I find myself wondering whether the authors have properly straightened out what they think a social technology is. And at the end of the day, I still don’t see any merit in trying to force Large Models into the same conceptual category as markets or democracy.



Interesting piece, thank you.
The examples of social technologies given by Farrell et al. (markets, democracies, bureaucracies) can equally well be called "cultural technologies of an unchosen kind". They can be unchosen because they are operations of the state (democracy, bureaucracy) or because they are simply unavoidability (markets), but either way they are unchosen. In contrast, people have (some degree of) choice of their use of the given examples of cultural technologies (writing, print, film, images). The contrast seems to me to mirror the old distinction between Gesellschaft and Gemeinschaft.
So on these labels, I'm minded to agree with you that at present AI is social technology: its use is chosen. But it could easily become cultural in the near future. For instance, governments may start using AI for some core functions of state.

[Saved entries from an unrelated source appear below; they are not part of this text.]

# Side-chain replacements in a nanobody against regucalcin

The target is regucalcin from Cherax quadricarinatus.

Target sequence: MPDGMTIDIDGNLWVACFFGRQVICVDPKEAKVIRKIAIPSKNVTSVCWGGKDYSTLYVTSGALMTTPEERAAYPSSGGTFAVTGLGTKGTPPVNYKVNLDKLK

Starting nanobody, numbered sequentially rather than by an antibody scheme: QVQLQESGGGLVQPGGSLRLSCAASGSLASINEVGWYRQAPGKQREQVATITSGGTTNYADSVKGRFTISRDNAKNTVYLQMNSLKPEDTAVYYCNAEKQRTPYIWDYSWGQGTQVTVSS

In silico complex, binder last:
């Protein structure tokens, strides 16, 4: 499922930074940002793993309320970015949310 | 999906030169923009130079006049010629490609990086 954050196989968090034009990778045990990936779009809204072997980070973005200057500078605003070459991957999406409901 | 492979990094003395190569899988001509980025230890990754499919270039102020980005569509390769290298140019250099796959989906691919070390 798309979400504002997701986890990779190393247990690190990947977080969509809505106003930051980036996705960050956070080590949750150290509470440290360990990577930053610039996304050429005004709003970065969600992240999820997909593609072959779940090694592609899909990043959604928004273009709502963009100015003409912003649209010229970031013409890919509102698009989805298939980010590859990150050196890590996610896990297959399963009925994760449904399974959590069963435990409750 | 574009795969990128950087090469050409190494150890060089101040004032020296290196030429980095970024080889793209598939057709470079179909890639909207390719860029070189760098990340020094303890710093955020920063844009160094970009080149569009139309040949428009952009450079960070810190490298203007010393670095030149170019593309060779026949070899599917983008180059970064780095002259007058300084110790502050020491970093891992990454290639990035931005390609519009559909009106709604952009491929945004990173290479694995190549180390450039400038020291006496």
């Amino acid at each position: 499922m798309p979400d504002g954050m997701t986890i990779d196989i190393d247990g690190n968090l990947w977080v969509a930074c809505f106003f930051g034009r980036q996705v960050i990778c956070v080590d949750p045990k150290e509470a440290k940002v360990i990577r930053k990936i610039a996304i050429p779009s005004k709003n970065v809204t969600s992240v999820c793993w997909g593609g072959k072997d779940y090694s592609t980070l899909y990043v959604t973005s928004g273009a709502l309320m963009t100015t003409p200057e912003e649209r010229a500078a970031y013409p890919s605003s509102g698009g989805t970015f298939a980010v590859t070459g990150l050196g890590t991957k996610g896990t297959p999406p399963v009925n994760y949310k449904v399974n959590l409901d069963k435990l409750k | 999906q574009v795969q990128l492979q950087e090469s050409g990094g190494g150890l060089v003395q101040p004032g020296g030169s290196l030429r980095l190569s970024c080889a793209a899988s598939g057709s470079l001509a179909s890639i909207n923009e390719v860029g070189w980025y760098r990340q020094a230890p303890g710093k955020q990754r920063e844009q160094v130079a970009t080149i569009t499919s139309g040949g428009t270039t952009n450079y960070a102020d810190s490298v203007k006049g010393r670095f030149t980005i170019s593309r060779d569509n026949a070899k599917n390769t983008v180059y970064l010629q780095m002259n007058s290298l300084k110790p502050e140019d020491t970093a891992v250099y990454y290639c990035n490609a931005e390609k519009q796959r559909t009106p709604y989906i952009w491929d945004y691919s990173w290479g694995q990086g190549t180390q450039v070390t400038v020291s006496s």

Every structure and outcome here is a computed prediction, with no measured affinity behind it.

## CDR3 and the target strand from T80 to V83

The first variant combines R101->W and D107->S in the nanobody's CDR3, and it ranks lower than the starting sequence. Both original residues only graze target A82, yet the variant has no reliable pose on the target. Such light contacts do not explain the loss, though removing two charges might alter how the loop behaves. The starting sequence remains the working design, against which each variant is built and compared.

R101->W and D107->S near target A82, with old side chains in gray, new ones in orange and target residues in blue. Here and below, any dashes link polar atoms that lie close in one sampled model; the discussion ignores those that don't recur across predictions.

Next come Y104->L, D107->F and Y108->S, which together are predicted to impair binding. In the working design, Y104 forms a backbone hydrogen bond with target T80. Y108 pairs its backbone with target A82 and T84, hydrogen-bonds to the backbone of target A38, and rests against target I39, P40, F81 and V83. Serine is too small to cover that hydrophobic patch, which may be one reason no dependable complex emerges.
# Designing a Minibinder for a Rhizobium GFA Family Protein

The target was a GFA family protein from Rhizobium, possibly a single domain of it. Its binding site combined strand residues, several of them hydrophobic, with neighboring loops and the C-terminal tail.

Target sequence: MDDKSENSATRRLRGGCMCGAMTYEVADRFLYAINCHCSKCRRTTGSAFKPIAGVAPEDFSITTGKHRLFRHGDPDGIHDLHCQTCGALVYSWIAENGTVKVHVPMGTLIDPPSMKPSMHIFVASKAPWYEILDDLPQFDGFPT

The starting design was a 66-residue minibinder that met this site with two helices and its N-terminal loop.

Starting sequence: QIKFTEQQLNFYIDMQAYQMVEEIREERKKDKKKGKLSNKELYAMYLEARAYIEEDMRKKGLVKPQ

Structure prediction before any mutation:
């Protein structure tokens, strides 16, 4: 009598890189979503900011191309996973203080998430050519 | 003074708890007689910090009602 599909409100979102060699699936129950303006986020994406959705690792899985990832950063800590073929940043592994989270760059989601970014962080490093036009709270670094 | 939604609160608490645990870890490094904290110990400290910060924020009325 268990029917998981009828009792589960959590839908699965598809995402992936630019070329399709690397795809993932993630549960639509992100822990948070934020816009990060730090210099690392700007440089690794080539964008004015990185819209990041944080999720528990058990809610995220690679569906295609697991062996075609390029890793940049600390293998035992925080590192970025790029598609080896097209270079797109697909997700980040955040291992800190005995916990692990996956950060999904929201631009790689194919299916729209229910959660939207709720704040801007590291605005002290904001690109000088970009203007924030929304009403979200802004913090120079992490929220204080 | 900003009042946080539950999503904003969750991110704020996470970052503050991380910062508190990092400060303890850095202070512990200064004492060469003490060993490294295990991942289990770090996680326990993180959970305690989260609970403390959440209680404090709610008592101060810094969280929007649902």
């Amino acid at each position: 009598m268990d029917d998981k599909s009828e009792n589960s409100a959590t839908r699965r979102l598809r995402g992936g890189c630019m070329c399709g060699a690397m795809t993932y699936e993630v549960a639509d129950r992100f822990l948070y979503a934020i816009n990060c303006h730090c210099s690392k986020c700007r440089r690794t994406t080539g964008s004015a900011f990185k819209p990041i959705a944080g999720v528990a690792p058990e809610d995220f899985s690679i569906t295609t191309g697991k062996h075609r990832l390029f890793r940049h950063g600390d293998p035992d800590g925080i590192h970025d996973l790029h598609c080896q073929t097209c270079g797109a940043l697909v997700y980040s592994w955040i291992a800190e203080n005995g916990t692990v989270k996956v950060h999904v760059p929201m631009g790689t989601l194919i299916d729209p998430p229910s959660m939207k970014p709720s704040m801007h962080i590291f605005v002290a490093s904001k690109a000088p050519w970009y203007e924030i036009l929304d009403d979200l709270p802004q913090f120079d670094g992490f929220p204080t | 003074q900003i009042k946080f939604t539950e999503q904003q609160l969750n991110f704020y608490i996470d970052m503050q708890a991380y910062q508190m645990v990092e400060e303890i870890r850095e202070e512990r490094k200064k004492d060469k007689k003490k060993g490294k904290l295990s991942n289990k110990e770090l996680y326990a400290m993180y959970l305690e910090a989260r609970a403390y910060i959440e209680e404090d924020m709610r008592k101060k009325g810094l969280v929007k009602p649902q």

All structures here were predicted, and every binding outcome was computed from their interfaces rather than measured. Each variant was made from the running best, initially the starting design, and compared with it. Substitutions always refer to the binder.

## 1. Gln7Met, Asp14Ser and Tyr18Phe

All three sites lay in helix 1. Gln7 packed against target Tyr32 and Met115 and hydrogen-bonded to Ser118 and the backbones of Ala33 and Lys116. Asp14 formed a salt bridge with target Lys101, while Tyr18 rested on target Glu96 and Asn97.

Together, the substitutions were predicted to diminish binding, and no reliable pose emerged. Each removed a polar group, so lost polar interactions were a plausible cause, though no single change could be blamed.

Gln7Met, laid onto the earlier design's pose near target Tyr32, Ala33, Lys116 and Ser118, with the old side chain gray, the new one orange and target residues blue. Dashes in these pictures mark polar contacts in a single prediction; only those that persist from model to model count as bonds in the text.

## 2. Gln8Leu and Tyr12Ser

Many of the people who believe AI will be the end of us have seen The Terminator and its sequels when they were too young to know what its inconsistency was to adults. I appreciate that Large Language Models is the latest term for what is happening but it runs off me like water off a ducks back. What the ordinary person wants is an analysis of returns on the myriad of ISA’s that are advertising for his money. What is the best pension company to invest my surplus money in. For the student it is a summary of the books he would normally have to read before writing an essay or preparing for a seminar. When I went through that mill in the early 1960’s I was a member of four university libraries and took home twelve books for weekend reading in order to write that essay. AI could have prepared a digest of the important issues involved, whether it was the causes of WW1 or the effect of the economics of JM Keynes on government policies. It would then be up to the student to lend his experience and background to the essay. Apparently many of today’s students are submitting the AI analysis straight from the computer, a matter of some concern to the people marking the paper.